How is thalassemia trait diagnosed?

Doctors diagnose thalassemias using blood tests, including a complete blood count (CBC) and special hemoglobin tests. A CBC measures the amount of hemoglobin and the different kinds of blood cells, such as red blood cells, in a sample of blood.

Can thalassemia cause high BP?

Pulmonary hypertension in β-thalassemia major correlates with the severity of hemolysis, yet in patients whose disease is well treated with chronic transfusion therapy, the development of pulmonary hypertension can be related to cardiac dysfunction and the subsequent toxic effects of iron overload rather than hemolysis …

Can thalassemia affect your heart?

Heart Problems In severe beta thalassemia, both anemia and iron overload can damage the heart and cause problems like: Fast heartbeat. Abnormal heartbeat called arrhythmia. Congestive heart failure, when the heart can’t pump enough blood.

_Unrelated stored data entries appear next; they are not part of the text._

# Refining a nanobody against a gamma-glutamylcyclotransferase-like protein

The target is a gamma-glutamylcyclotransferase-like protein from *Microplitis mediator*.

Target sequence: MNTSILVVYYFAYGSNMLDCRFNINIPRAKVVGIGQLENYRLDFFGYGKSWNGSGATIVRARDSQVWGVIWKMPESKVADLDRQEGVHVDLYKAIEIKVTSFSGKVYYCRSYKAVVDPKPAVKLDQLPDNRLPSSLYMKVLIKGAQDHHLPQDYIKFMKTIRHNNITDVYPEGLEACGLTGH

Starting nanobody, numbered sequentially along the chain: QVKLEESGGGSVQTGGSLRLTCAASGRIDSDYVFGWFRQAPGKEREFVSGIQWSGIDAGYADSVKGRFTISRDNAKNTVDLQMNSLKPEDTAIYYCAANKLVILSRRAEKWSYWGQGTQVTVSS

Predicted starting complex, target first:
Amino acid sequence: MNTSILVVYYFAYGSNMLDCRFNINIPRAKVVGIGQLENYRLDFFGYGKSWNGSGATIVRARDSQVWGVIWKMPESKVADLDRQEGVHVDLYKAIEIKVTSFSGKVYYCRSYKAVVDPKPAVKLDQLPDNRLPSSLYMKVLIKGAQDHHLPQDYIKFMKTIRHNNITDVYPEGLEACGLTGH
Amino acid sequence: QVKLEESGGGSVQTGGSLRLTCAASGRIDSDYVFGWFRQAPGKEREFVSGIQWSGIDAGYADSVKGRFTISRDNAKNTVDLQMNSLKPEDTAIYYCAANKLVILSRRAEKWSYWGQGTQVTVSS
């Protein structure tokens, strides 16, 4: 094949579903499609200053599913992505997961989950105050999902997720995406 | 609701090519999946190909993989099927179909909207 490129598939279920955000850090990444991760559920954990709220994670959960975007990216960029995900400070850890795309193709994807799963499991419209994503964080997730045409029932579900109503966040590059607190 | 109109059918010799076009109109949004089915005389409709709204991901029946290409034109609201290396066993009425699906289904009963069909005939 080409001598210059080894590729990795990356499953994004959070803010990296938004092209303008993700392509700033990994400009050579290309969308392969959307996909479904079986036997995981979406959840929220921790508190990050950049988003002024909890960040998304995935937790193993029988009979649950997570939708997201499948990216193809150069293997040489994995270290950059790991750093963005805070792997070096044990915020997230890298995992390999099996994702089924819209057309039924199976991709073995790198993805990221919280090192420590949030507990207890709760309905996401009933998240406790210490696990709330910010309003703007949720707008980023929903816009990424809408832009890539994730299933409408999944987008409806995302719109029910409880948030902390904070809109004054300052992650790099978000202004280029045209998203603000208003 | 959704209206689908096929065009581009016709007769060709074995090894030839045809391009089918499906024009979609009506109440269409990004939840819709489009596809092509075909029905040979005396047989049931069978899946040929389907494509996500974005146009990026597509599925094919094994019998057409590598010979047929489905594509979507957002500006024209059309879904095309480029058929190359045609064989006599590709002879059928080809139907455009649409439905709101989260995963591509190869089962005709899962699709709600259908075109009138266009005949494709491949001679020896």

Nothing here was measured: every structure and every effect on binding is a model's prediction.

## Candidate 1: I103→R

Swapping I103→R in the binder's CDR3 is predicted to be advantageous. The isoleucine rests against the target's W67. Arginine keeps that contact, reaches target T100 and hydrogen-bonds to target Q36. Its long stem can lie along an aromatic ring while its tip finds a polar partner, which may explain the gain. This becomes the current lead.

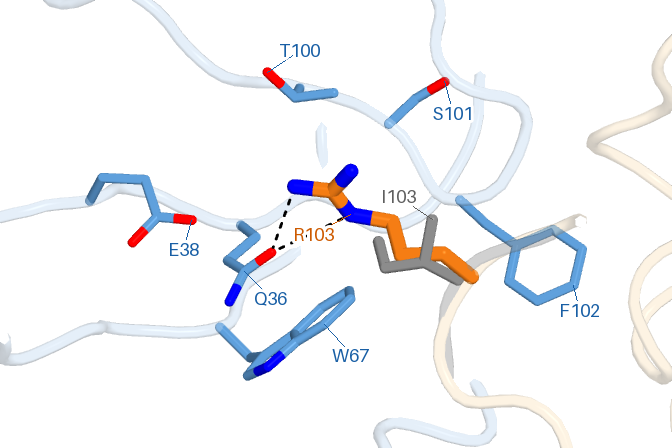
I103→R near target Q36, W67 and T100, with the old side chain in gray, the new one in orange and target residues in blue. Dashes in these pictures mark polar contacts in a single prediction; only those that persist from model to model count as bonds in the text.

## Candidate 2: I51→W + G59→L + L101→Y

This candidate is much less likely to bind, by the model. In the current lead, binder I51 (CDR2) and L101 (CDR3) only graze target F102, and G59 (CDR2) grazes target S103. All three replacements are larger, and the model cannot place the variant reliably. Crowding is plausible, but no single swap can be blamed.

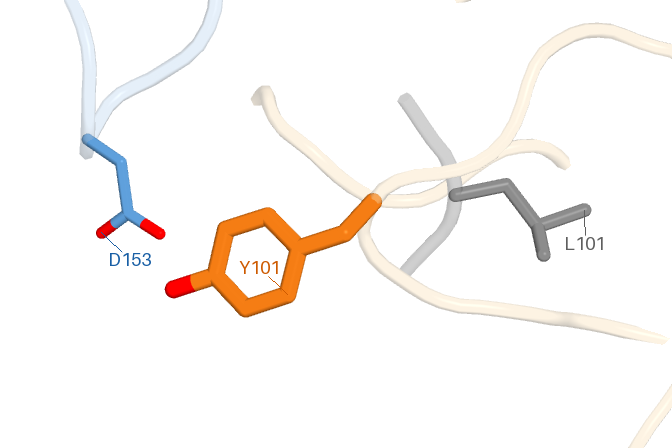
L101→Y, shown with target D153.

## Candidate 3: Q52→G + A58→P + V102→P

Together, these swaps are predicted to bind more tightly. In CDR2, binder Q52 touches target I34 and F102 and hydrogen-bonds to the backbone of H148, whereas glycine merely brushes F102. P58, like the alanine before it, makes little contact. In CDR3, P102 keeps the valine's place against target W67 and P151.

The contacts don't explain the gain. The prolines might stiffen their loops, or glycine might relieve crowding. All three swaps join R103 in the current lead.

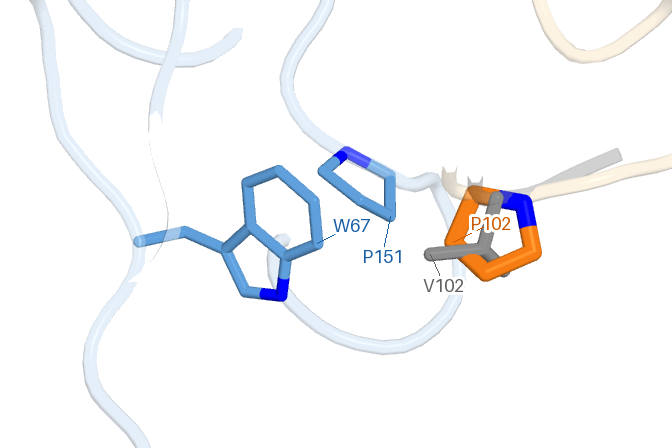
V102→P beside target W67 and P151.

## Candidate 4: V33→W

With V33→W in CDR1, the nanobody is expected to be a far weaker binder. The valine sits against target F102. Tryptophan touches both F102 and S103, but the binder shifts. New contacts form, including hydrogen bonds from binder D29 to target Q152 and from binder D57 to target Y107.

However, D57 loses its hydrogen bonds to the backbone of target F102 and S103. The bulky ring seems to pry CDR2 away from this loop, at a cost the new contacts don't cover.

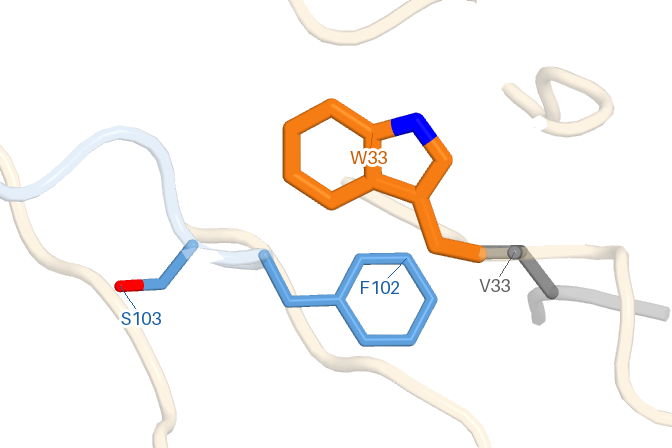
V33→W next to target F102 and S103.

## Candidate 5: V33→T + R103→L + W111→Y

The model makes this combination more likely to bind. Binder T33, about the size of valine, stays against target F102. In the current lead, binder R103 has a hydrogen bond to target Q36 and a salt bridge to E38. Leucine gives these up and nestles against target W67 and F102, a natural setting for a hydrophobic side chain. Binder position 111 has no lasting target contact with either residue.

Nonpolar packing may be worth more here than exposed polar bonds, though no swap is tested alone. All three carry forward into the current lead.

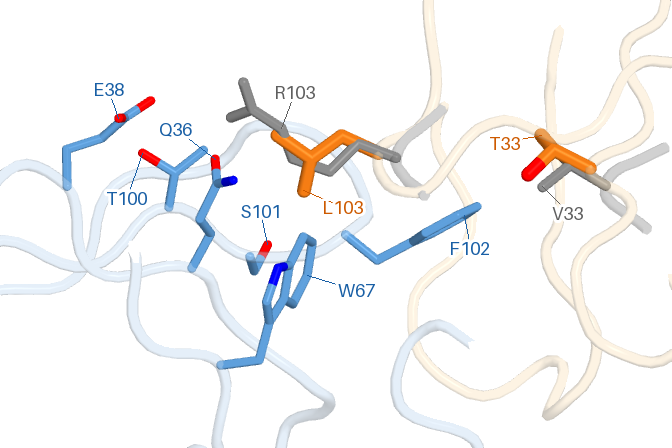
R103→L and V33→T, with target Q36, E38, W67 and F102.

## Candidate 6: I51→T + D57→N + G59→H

What blood type is sickle cell trait?

Examples: If one parent has sickle cell anemia (SS) and the other parent has normal (AA) blood, all of the children will have sickle cell trait.

What are sickle cell disease and thalassemia?

Sickle cell disease and thalassemia are genetic disorders caused by errors in the genes for hemoglobin, a substance composed of a protein (“globin”) plus an iron molecule (“heme”) that is responsible for carrying oxygen within the red blood cell. These disorders can cause fatigue, jaundice, and episodes of pain ranging from mild to very severe.

What are the complications of thalassemia?

To compensate for the loss, the body tries to make red blood cells more rapidly, causing other thalassemia complications, such as bone abnormalities and spleen enlargement. In the 1960s, doctors treating thalassemia patients started to transfuse them with fresh red blood cells every month.

What are the signs and symptoms of sickle cell anemia?

However, patients with sickle cell trait could have the same presentation as sickle cell anemia if they are exposed to conditions that favor sickling. Conditions include severe hypoxia, dehydration, increase in sympathetic outflow, hypothermia/hyperthermia, high 2,3-DPG levels and release of inflammatory cells.

How does iron overload affect thalassemia?

Hear Robert Mannino discuss how iron overload affects the body and why it is important to stay on track with thalassemia treatments. Since your body has fewer red blood cells when you have thalassemia, you may have symptoms of a low blood count, or anemia. When you have anemia, you might feel tired or weak.